Likewise, modern American Indian experiences do not easily fall within distinct geographic categories of on or off reservation or along the urban/reservation divide. Keeler adds a third and overlooked class of suburban Indians who “are dissimilar from their American Indian counterparts in urban areas and from those who live on reservations in rural places not only because of their residential location but also because of key socioeconomic indicators and in terms of identity” (p. 145). Because of increased access to education, employment, and homeownership, suburban Indians experience more upward social mobility.

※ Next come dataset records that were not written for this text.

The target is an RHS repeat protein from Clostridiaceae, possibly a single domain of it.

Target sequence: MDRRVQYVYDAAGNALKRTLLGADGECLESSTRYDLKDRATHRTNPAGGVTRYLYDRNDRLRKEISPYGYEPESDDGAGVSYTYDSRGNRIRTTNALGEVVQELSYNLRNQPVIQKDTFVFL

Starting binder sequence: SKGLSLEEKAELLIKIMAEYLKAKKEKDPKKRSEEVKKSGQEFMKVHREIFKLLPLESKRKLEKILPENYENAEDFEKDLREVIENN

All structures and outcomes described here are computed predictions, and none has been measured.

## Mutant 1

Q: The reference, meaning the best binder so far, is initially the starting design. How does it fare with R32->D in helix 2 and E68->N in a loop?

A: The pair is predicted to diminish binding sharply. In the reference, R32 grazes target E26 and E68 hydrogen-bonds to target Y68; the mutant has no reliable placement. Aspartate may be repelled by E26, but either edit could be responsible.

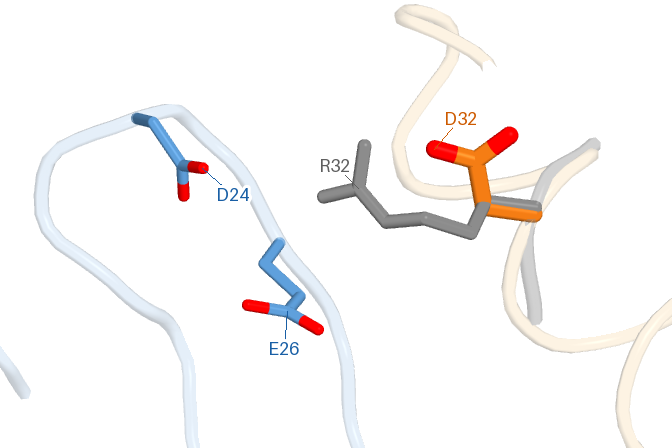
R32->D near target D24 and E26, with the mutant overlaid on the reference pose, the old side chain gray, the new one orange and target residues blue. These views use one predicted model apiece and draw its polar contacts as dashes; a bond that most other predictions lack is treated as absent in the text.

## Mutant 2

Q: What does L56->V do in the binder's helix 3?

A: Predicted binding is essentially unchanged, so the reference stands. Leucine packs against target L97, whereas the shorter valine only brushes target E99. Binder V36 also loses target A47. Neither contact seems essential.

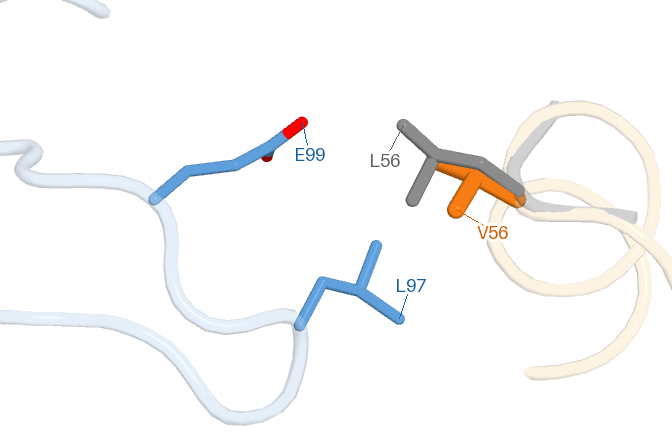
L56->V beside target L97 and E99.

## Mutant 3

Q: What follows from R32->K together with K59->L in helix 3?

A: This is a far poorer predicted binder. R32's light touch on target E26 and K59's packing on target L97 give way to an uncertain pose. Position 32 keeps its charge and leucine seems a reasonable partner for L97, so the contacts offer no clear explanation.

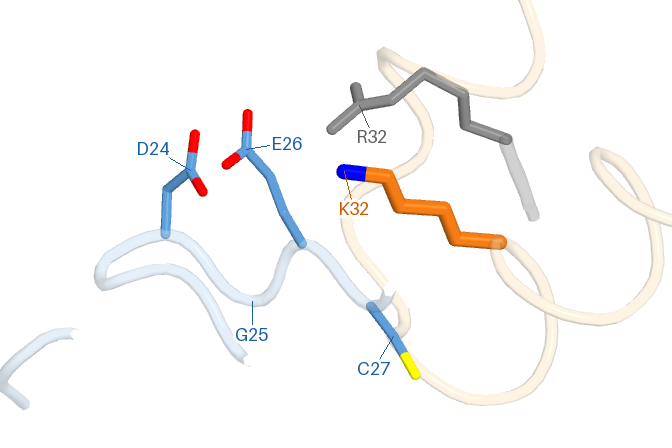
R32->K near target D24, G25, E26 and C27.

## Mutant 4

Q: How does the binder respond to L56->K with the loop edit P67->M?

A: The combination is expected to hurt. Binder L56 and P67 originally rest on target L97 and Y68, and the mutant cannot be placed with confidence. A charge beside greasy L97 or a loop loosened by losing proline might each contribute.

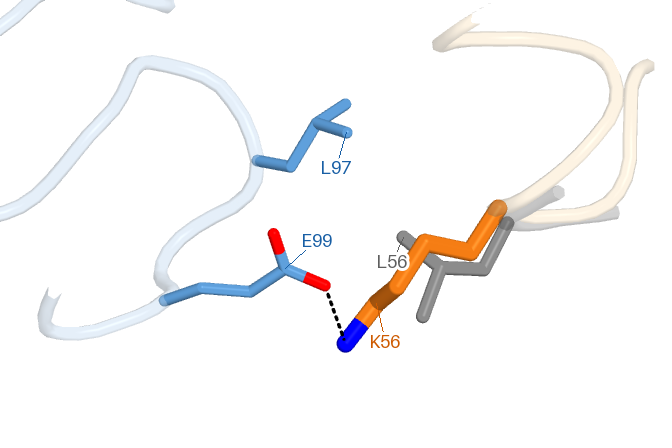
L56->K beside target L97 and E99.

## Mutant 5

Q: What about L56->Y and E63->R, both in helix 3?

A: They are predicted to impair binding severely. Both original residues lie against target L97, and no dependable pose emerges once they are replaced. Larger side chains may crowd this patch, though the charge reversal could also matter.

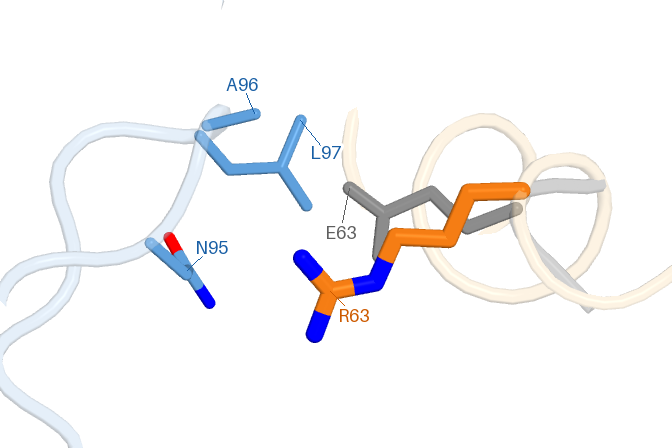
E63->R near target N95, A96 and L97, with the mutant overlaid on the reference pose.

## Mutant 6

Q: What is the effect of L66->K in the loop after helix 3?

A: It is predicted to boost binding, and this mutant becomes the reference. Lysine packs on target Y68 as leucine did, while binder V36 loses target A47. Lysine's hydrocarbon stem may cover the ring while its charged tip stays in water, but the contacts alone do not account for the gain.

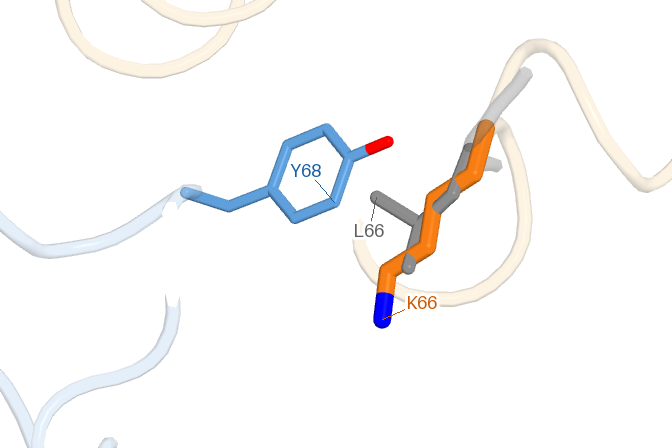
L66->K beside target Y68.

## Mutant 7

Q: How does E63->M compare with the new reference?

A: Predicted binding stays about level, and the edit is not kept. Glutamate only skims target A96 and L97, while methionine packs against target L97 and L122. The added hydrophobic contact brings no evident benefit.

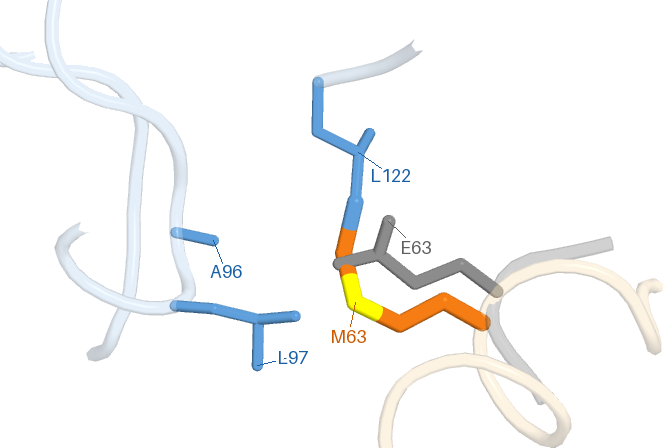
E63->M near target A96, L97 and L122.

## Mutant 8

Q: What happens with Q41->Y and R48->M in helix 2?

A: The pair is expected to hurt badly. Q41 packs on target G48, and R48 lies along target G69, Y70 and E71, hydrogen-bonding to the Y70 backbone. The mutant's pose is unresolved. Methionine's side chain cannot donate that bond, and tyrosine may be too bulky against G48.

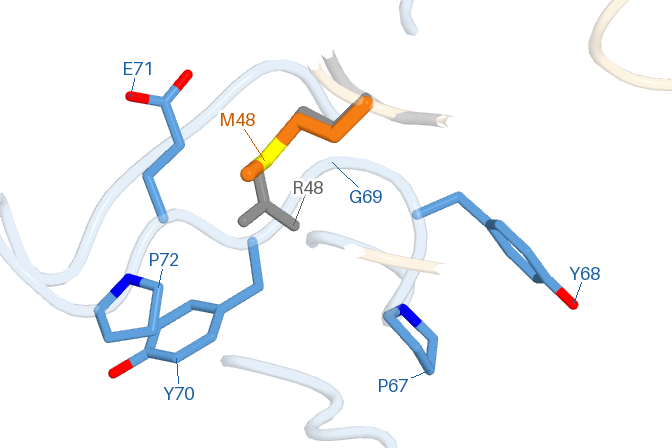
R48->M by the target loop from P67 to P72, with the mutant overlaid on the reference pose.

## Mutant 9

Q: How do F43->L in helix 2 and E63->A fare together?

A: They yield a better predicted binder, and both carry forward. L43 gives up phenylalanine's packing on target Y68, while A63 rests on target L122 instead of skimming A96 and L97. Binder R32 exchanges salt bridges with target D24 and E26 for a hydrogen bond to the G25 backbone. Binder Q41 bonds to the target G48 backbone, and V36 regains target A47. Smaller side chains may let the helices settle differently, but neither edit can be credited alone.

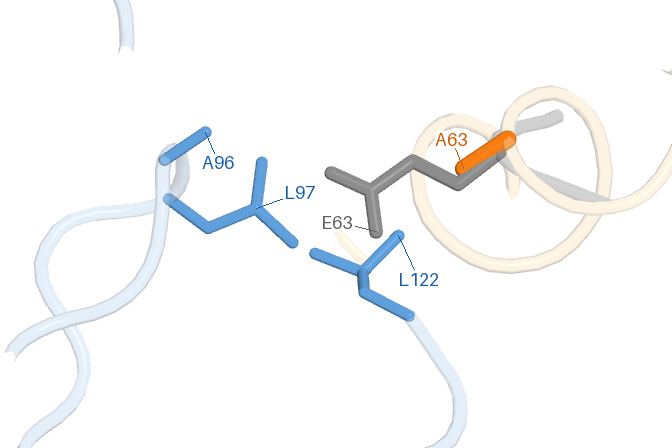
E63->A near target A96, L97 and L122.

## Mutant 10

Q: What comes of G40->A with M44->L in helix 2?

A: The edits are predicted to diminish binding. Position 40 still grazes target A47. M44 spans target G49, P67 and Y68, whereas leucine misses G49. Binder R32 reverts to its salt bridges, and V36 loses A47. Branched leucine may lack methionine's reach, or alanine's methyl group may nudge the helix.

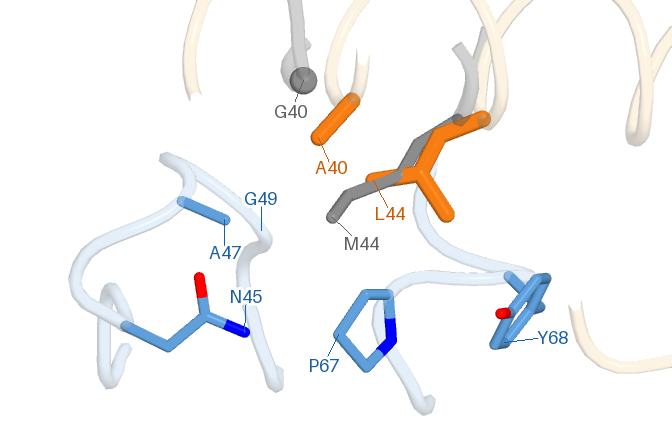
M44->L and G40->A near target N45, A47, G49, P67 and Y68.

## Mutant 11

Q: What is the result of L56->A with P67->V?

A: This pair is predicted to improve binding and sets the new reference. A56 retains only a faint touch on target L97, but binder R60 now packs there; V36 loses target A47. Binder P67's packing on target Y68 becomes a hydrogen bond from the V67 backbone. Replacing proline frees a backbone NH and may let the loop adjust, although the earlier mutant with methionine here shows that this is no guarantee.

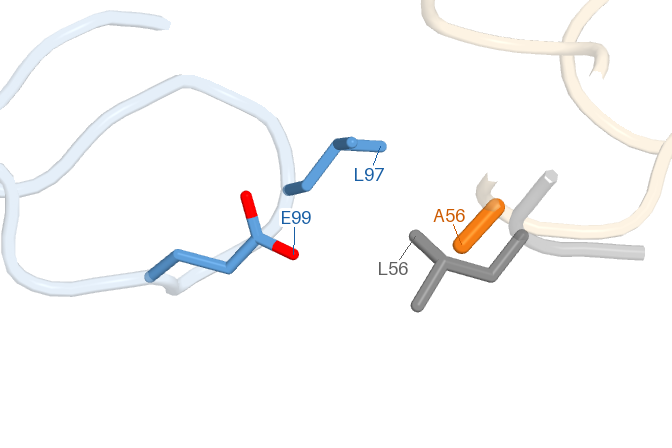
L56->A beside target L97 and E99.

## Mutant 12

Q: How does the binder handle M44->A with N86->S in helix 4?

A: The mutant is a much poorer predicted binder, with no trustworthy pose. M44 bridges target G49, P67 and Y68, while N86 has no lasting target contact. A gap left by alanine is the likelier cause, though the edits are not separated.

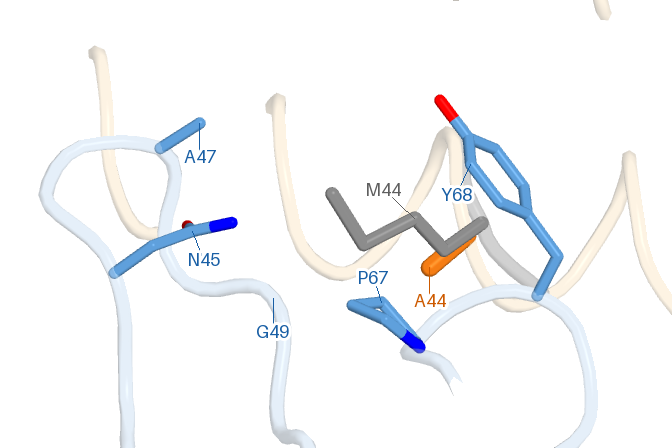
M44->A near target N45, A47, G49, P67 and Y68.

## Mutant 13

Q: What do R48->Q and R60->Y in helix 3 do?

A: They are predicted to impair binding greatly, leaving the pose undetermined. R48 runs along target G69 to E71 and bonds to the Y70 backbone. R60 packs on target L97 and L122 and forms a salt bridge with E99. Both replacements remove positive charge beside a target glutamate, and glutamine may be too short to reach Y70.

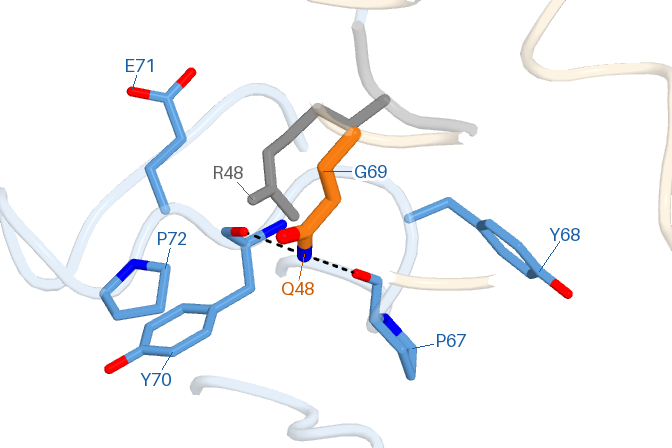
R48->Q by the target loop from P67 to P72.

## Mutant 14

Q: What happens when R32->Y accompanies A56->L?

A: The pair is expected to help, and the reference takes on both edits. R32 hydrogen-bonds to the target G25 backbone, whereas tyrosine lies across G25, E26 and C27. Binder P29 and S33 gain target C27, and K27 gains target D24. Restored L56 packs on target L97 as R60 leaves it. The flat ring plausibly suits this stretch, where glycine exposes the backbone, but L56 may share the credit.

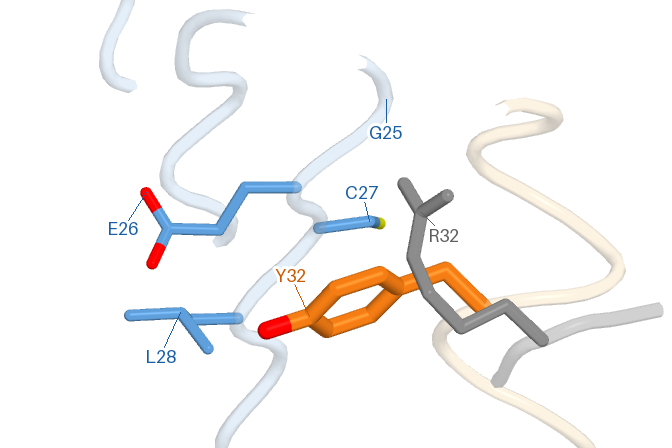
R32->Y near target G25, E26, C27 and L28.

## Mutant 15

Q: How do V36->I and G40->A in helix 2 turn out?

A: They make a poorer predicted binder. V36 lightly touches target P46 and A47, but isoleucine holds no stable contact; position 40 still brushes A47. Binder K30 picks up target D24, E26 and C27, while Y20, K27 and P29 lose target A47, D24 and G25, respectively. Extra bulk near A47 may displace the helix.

Keeler’s study, however, is not one of triumphalism. While there has been increased homeownership among a certain segment of American Indian people in Minnesota, in recent years there has been in the heart of Minneapolis an increased visible houseless Indigenous population, leading to confrontations and challenges with the police and city officials. The interventions Keeler puts forward touch on how the federal trust status of American Indians is typically seen as only relevant within context of federal trust lands on reservations. But American Indians don’t stop being American Indians legally or culturally when they leave reservations. So why don’t those federal trust responsibilities, guaranteed through treaties and agreements based on a mutual recognition of sovereignty, follow them off the reservation? For example, some federal housing funds available to reservation–based, tribal communities don’t apply in urban or suburban geographies. Keeler raises these important questions while pushing scholars to take seriously how settler colonialism isn’t just a feature of housing inequality, but foundational to it.